The Hook vs. The Firm story has been under-the-radar good.

It’s going to end with Matt Hardy and Private Party finally breaking free and maybe a fun eight-man tag.

It’s was really refreshing to see MJF let Maxwell Jacob Friedman shine through while getting the key to the Town of Oyster Bay on Monday.

Flanked by plenty of friends and family, you could tell it genuinely meant something to the Plainview, Long Island native.

The AEW world champion wanted to leave a message for the kids in attendance in a different tone than he might at Dynamite.

“You can be proud of struggling in school because school did not come easy for me,” Friedman said. “But the fact of the matter is, Long Island has a community of people that is so overwhelmingly positive and I think for me, even when I was struggling in school, even when I told people about my insane dreams, for the most part, I wasn’t met with an insane amount of hesitancy or anger. A lot of the time I was just met with ‘go for it.’

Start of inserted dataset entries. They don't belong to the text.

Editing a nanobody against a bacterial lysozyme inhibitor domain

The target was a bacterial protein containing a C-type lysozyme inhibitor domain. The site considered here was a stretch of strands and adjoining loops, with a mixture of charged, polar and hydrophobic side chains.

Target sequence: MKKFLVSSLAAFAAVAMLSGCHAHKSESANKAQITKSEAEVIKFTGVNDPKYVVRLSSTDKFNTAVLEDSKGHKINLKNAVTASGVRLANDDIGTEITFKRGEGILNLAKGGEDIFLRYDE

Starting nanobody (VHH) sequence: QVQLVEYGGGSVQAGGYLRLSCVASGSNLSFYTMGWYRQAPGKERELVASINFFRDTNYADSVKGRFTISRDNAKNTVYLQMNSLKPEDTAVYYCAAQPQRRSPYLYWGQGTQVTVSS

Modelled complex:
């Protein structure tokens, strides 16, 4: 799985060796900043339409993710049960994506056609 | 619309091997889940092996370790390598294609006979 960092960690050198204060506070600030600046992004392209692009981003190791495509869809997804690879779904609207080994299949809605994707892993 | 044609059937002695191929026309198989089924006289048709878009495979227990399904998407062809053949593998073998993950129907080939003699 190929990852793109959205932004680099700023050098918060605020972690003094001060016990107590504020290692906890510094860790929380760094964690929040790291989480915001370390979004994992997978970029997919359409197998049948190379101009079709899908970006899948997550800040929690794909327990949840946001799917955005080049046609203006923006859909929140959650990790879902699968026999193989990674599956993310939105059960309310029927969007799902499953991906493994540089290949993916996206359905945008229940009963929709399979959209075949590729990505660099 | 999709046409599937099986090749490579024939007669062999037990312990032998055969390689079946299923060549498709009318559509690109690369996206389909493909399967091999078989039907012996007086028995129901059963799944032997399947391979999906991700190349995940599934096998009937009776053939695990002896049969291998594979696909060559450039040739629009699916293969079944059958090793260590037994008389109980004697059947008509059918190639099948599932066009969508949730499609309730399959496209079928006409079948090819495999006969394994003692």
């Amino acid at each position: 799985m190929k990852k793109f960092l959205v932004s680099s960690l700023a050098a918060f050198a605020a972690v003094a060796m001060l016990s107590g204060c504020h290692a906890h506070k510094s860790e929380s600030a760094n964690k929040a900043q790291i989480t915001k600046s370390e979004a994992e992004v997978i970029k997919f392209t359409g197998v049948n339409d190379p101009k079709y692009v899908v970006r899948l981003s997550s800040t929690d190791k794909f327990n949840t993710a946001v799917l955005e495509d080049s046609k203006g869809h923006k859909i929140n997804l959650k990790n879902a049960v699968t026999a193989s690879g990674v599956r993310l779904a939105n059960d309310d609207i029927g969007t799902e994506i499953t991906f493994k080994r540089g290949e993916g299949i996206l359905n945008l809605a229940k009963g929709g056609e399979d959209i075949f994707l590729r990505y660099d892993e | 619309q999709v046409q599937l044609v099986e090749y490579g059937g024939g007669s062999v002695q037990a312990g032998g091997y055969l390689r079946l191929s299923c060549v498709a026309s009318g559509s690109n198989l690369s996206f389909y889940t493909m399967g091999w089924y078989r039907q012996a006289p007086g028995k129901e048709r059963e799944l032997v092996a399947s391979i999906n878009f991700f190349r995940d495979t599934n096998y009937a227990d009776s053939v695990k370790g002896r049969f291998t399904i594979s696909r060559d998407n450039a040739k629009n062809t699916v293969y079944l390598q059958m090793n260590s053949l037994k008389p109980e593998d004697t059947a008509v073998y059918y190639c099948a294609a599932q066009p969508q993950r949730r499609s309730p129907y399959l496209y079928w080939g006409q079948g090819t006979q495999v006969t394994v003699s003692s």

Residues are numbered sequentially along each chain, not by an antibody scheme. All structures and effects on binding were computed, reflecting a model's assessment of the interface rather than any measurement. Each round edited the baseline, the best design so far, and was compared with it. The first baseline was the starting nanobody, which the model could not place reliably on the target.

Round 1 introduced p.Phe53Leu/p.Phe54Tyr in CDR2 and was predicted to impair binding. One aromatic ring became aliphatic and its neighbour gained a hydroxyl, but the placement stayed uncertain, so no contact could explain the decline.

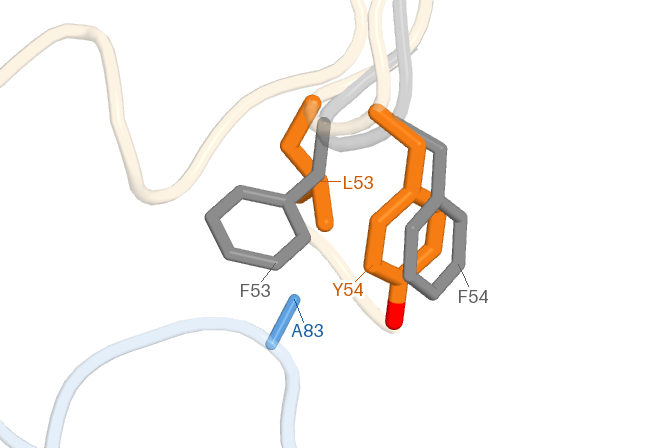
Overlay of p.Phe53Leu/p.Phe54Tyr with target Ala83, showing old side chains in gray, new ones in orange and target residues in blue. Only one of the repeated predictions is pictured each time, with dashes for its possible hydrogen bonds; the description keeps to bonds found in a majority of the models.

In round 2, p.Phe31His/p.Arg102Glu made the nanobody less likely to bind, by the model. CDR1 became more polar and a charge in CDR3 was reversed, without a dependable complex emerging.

“What I would like to say to you guy is, if you give stuff 110 percent and you do not stop and if you do not yield and you laugh in the face of adversity you can be anything you want to be. That not some gaga crap. It’s real. If you have a dream and you want it more than anything, go for it.”

Wrestler of the Week

Rhea Ripley, WWE

No one’s stock rose more during WrestleMania than Ripley.

The 26-year-old Aussie was finally able to overcome Charlotte Flair for the SmackDown women’s championship in probably the match of her life and maybe the weekend on the grandest stage of them all.

It fully solidified Ripley as a main-event player.

On top of that, Bianca Belair retaining the Raw women’s championship in a third straight WrestleMania win could put the two young stars on a major collision course for WrestleMania 40.

Rhea Ripley is the new SmackDown women’s champion.

Match to Watch

Austin and Colton Gunn (c.) vs. FTR, AEW tag team championship on Dynamite (8 pm., TBS)

FTR’s contract status with AEW is hot topic, with theirs reportedly up soon.

The stipulation for this match is if Dax Harwood and Cash Wheeler can’t defeat the Gunns for the AEW tag team championships they will leave the company.

So there is plenty of reality seeping in here, especially with FTR likely being a key component to any CM Punk return if it does happen.